化粧乗りもいいし、仕事も恋愛も充実してるなんて夢みたい!
お昼にテイクアウトしたアイスコーヒーを、鳥の囀ずりと子供達の声が広がる穏やかな公園のベンチで飲む。今までギャングとして汚い仕事も一生懸命にやってきたから、神様がご褒美をくれているみたいだ。
だって汚い仕事って言っても、この世から悪い奴を消してるだけだもの!うんうん、寧ろいい事してるわ!
「やあ、隣いいかい?」
「ええ、どうぞ……げっ!」
私は投げ掛けられた問い掛けに上機嫌だから笑顔で返したが、顔を見たら直ぐ様後悔した。
さらっとした紫色の髪ってだけでも異常なのに、顔に貼り付く怪しげなアイマスクも胡散臭い笑顔も、私のキラキラした世界には入って欲しくなかった人物。思わず声を上げるもソイツは気にする事なく、隣に空くベンチへと腰掛けて足を組んだ。
暗殺部隊のメローネ。
彼は一言で言うと変態だ。そう、間違いない。もうこれ以上説明してと言われても、変態としか伝えられない。特に女性は見た目とは違う彼の発言に嫌悪感を抱く者は多いと思う。
私が所属していた時だって、話が通じないからちゃんと話した事無いのよね。
「あのさ、Yシャツにジーンズ履いてるけど…アイマスク着けてる時点で変だからね。

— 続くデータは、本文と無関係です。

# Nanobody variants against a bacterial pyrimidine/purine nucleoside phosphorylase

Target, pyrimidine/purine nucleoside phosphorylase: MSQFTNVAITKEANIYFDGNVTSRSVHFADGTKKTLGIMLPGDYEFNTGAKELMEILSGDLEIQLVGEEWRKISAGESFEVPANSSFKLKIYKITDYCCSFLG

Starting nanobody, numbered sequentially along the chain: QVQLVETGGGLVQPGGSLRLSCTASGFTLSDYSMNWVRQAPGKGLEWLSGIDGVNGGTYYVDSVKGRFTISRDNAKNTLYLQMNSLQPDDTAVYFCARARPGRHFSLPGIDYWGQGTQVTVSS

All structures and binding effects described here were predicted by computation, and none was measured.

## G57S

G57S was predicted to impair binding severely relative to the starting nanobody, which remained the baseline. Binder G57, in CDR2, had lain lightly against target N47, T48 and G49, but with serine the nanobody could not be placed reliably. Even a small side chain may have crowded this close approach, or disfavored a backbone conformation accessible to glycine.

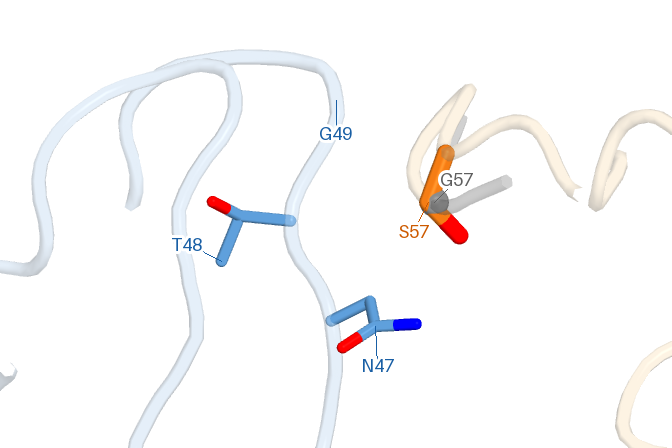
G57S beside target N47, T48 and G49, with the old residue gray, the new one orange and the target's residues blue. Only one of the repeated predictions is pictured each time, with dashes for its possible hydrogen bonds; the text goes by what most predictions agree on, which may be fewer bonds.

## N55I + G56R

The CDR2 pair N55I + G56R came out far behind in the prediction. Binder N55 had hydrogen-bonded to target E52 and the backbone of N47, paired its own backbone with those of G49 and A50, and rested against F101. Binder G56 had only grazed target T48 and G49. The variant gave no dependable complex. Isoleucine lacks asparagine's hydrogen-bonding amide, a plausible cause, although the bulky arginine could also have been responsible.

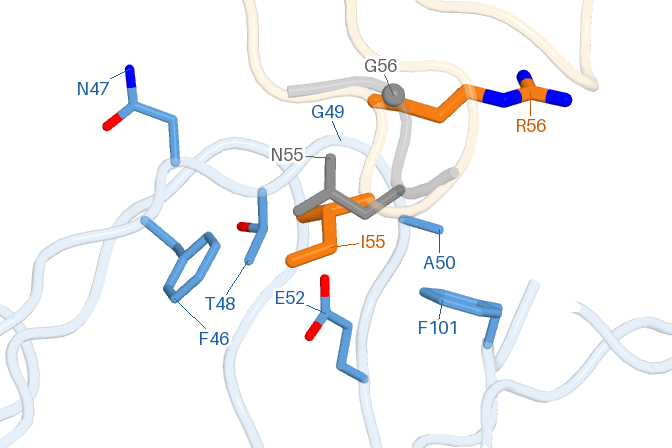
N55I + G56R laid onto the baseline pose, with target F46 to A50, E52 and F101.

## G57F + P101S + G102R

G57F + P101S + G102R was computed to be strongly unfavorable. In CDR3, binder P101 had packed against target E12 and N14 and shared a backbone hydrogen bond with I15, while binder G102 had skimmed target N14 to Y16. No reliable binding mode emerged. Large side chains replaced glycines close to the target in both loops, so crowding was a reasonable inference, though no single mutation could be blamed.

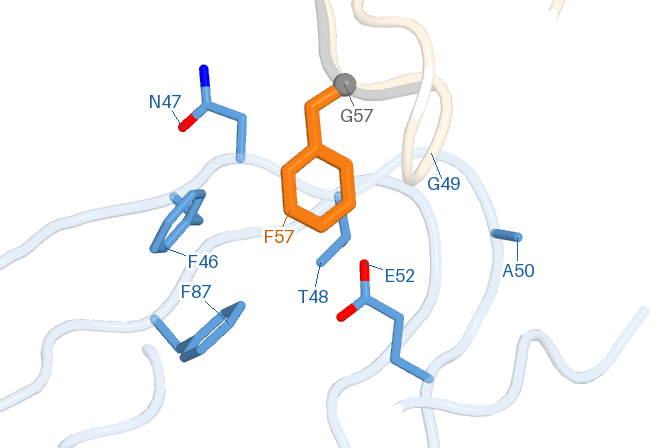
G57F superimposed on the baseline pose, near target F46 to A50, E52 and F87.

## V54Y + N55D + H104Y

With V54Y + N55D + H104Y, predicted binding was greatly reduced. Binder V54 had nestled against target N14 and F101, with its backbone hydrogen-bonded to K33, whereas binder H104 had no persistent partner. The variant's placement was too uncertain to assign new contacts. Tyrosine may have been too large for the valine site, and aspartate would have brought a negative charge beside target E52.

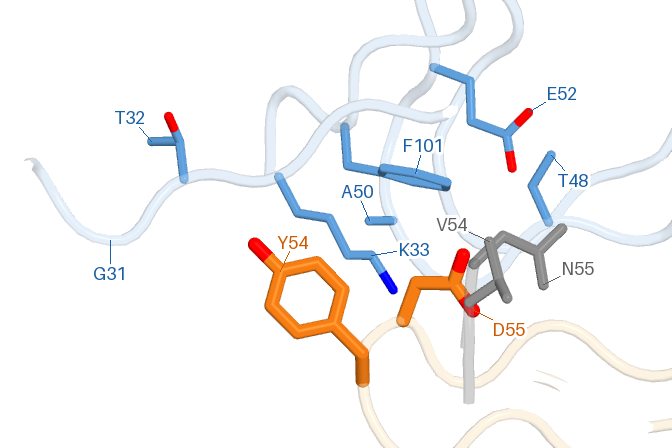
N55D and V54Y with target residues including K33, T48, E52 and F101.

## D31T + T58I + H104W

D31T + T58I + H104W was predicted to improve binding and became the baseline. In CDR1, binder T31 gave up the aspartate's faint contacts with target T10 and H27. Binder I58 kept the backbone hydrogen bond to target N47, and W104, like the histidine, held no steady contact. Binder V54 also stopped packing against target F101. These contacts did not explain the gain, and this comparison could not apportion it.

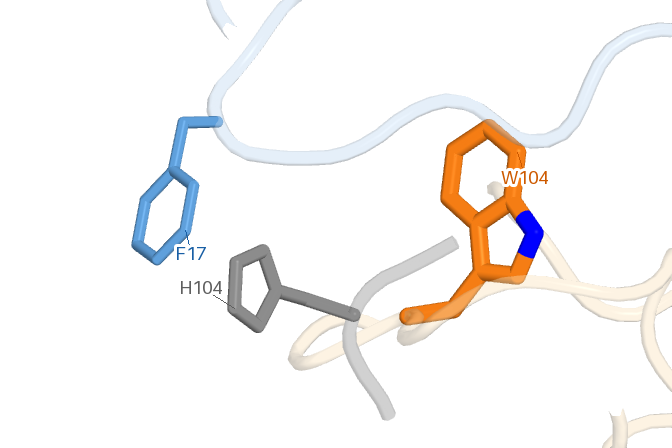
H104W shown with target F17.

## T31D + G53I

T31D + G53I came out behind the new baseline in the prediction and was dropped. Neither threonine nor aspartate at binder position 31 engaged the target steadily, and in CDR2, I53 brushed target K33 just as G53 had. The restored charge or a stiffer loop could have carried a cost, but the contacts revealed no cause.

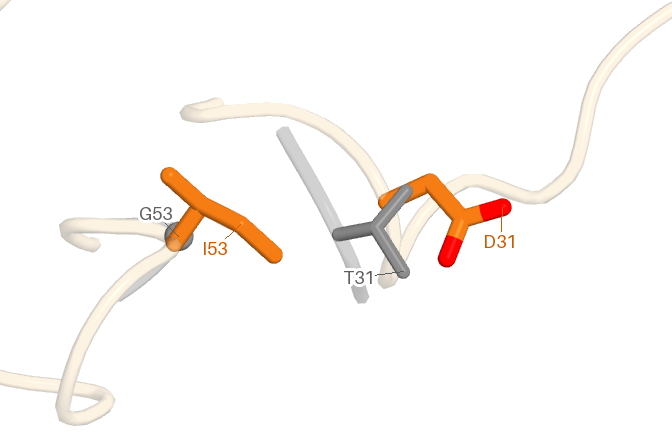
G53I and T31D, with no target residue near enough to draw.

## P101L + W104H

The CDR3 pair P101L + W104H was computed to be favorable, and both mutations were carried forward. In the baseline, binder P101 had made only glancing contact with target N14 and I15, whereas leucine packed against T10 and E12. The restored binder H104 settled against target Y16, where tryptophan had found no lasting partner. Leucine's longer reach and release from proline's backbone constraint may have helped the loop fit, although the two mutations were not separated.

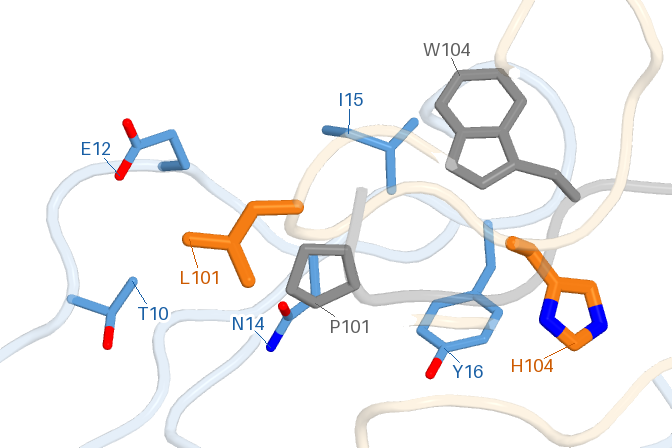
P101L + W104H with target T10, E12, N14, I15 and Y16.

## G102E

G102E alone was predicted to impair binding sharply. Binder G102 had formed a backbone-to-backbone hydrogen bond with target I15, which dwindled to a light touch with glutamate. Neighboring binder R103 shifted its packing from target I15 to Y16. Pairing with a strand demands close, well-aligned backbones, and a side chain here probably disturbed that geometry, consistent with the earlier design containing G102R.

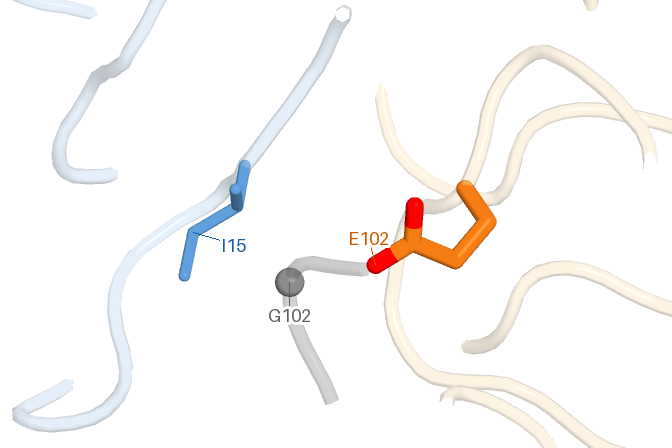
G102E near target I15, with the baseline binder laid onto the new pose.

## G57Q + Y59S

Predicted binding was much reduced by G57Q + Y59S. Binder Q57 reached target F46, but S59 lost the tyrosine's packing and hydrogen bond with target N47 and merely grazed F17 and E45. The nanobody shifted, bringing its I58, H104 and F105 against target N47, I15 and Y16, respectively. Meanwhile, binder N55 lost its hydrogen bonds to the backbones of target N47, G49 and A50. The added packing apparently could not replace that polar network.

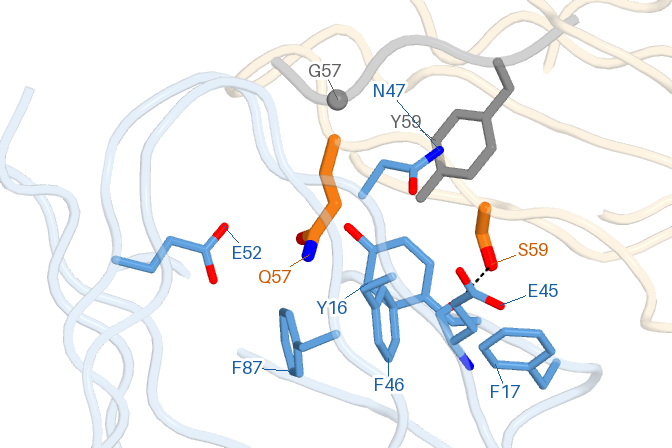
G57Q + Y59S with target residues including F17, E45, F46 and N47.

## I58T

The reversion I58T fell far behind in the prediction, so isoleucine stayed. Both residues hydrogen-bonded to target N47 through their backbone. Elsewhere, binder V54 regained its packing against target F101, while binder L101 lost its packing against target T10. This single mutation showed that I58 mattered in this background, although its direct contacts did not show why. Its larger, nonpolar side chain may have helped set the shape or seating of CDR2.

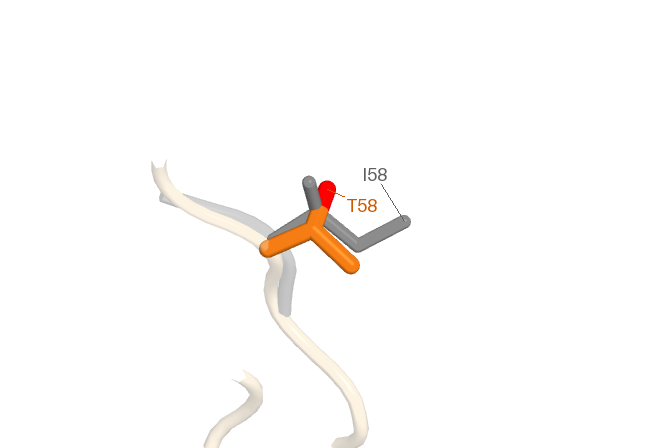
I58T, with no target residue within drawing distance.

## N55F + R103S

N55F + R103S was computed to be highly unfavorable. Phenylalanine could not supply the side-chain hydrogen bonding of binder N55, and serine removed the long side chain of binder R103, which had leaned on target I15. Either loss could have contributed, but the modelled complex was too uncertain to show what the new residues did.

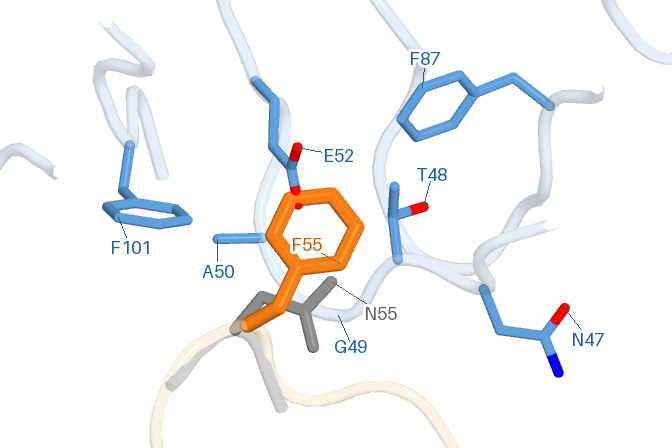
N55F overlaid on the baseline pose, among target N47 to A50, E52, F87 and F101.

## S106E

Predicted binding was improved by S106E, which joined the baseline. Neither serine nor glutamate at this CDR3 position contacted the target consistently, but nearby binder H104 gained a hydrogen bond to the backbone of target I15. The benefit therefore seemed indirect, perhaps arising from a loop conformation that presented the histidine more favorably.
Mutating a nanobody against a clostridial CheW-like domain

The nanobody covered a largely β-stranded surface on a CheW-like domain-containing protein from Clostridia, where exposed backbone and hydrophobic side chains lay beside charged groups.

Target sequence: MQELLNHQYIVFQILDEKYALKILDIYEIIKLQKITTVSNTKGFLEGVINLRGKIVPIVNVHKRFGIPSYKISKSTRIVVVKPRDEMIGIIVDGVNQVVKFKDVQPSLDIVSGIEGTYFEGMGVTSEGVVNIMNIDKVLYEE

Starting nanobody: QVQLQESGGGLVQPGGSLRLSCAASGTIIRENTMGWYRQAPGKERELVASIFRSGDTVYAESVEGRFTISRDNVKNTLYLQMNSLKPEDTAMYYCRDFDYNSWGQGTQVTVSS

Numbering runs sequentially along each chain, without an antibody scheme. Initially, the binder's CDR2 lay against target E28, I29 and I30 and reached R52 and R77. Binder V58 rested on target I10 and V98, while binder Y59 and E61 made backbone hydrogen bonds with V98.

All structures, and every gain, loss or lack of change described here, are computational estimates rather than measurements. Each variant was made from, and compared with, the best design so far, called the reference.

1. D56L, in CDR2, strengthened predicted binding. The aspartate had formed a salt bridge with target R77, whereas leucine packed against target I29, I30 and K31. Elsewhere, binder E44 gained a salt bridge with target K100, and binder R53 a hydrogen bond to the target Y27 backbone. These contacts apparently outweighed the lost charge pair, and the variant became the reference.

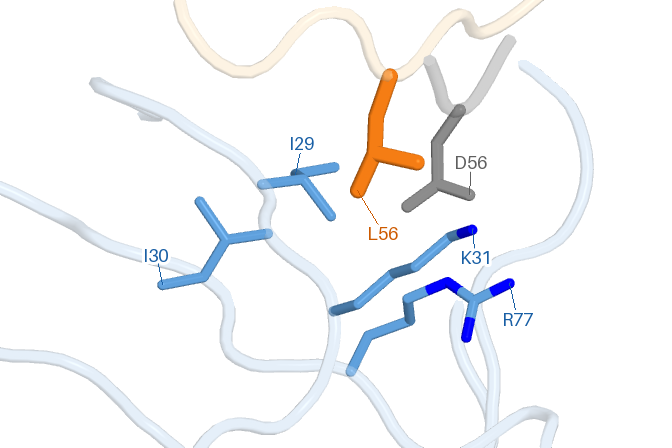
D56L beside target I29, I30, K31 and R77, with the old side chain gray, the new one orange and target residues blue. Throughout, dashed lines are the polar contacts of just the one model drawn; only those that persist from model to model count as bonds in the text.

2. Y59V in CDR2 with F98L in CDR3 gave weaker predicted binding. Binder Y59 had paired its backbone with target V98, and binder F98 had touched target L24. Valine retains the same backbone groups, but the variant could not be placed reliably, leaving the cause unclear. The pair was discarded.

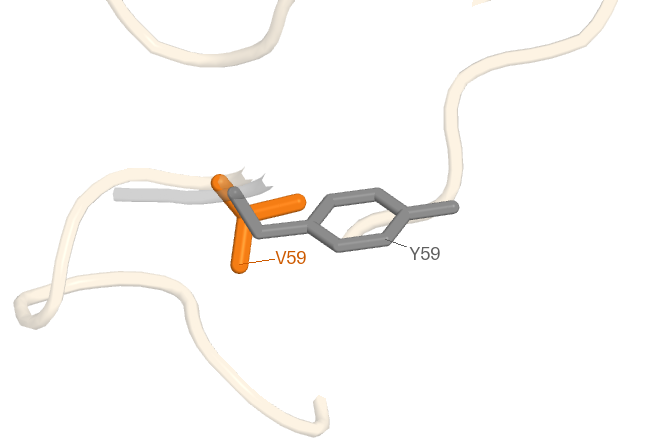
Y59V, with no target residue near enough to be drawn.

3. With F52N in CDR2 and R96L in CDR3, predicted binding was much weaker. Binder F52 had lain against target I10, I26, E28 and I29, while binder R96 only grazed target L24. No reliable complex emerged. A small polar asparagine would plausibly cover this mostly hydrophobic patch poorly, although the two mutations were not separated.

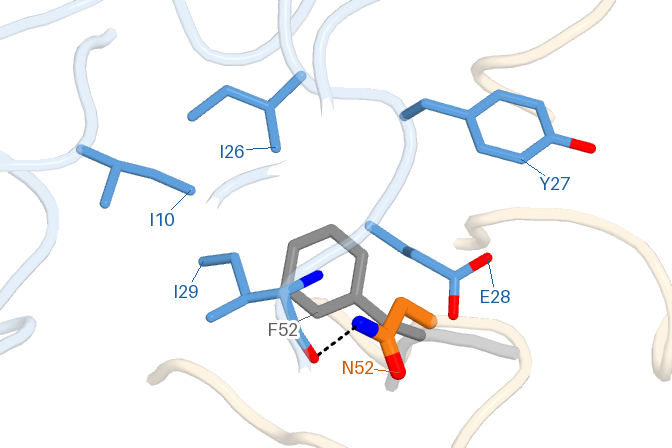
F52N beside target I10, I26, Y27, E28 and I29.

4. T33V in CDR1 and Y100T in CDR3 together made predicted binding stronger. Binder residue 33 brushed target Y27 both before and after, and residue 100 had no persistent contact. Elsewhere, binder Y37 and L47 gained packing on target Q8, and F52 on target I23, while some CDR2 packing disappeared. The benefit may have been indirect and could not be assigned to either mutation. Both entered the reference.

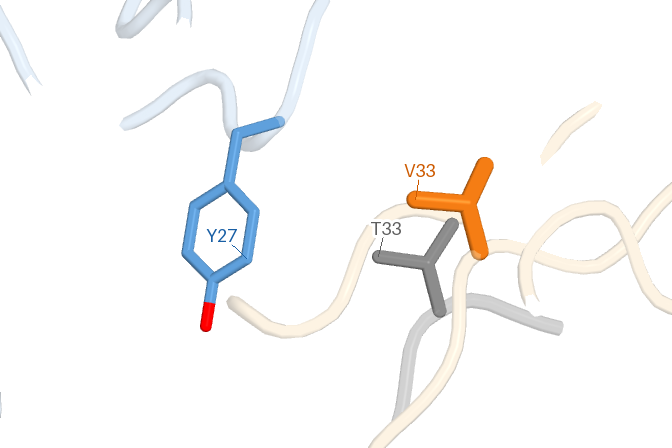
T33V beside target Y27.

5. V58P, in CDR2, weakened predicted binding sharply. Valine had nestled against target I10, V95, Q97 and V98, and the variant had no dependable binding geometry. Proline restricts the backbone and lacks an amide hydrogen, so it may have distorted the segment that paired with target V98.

」
「酷いな、これでもキミに会うから正装してきたんだぜ?」
「…私に?」
「ああ、困ってるのさ、キミの彼氏に。」
彼氏って…ブチャラティだよね。何でメローネが困るの?
メローネとブチャラティは今まで顔を合わせた事も無いし、2人を繋ぐ物が何も無くて私には言っている事が理解出来ない。ぐぐっと眉の間に出来た皺が深くなった所で、メローネは薄笑いを浮かべて片手に抱えていたノートパソコンをちらつかせる。
あれはメローネにとって大事な物。あのパソコンでスタンドを作り上げるんだっけ?まともに話した事はないけれど、任務が一緒になった時に確か…「オレのベイビィ」とか言ってた。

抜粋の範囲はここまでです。